My understanding is that gravitomagnetism is essentially the same relativistic effect as magnetism. If so, why is it that I've heard so much about magnetic monopoles, but never gravitomagnetic monopoles? Aren't each just as theoretically well-motivated as the other? In a similar vein, one always hears that "there is no independent existence of an electric or magnetic field, only the electromagnetic field" because E and B fields transform into each other under Lorentz boosts. Shouldn't the same statement apply to gravity and gravitomagnetism?
Answer
Gravitational monopoles are forbidden by the positive mass theorem--- any configuration of GR has positive mass, and therefore is an ordinary "pole" in the analogy with electromagnetism. The analogy is not very good, because the energy is always positive, unlike charge.
The reason magnetic monopoles make sense in EM is because of electric-magnetic duality, a parity violating symmetry between the electric and magnetic charge in the free Maxwell equations that is obviously broken by the fact that sources don't have magnetic charge.
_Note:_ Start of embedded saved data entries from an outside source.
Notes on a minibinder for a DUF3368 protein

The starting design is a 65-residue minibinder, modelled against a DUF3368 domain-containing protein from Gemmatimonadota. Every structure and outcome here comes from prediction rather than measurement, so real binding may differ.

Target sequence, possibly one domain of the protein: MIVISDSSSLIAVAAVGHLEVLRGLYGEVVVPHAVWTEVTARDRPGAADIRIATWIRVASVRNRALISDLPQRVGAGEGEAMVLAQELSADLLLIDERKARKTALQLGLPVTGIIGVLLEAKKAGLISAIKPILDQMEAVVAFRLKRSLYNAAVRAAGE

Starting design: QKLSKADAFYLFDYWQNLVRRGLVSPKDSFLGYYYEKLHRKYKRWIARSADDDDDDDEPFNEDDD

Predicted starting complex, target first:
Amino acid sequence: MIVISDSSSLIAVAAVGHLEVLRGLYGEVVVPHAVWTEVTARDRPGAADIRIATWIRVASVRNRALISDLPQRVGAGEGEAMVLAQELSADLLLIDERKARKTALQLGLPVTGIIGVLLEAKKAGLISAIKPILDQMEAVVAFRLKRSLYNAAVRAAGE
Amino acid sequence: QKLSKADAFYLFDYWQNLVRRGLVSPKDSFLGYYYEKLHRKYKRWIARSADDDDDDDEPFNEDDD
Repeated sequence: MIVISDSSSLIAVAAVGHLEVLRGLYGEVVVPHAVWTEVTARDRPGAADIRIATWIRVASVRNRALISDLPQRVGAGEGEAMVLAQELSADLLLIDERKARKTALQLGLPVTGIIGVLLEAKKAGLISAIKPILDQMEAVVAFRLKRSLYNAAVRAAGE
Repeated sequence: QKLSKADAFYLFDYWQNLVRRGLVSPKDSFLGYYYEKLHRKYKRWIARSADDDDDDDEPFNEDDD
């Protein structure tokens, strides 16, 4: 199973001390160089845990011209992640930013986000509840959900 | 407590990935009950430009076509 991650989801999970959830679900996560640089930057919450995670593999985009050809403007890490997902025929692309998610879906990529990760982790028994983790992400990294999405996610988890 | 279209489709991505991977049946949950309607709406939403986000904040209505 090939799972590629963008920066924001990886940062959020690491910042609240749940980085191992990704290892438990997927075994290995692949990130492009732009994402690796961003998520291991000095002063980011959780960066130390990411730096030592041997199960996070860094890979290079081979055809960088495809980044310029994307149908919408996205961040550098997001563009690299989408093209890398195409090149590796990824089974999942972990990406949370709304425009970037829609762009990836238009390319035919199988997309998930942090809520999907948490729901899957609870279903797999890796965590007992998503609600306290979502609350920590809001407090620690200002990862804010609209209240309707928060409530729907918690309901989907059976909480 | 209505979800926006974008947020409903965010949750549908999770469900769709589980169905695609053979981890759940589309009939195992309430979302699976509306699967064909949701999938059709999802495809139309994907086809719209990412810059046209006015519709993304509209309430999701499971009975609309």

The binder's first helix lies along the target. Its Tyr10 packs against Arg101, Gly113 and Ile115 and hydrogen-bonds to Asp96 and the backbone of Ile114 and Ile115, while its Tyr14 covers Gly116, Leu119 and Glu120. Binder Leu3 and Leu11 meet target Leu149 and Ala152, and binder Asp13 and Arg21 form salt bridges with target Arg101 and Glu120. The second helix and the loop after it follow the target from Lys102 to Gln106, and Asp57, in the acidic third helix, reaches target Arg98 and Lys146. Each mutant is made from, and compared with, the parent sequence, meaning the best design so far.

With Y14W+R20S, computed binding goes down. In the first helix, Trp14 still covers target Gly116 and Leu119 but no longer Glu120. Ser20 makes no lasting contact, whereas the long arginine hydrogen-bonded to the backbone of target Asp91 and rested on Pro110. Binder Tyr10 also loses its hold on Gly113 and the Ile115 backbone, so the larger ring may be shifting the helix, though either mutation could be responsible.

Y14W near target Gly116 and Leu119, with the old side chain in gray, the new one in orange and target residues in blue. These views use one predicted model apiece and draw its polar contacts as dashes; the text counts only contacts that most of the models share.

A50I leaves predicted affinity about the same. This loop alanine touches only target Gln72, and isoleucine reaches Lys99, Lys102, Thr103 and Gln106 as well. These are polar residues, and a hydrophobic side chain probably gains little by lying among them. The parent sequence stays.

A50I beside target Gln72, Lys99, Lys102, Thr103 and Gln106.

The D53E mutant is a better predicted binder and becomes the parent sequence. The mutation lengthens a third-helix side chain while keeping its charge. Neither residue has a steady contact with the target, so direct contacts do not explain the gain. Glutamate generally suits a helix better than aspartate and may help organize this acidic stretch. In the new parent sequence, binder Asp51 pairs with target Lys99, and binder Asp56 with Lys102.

The gravitational field has many magnetic field analogs, the field is the Levi-Civita connection, which decomposes into lots of different nonrelativistic things in different components, but none of these can appear without an ordinary gravitational field at long distances.
But there are ways of embedding electromagnetism into GR, as Kaluza Klein showed, and then there are special solutions of GR that can be interpreted as magnetic monopoles of the electromagnetic reduction. There is also a whole industry of finding self-dual solutions to GR, where the duality property can be thought of as analogous to electric magnetic duality, because it involves the epsilon tensor. Self dual gravitational fields, and the decomposition of the SO(3,1) holonomy in GR into two SU(2)'s are both extremely important and fascinating topics which contain many exact solutions, and the inspiration for loop quantum gravity.
If you would like some insight into self-dual solutions, this is a better question than asking for gravitational analogs to magnetic monopoles, because these analogs are not there.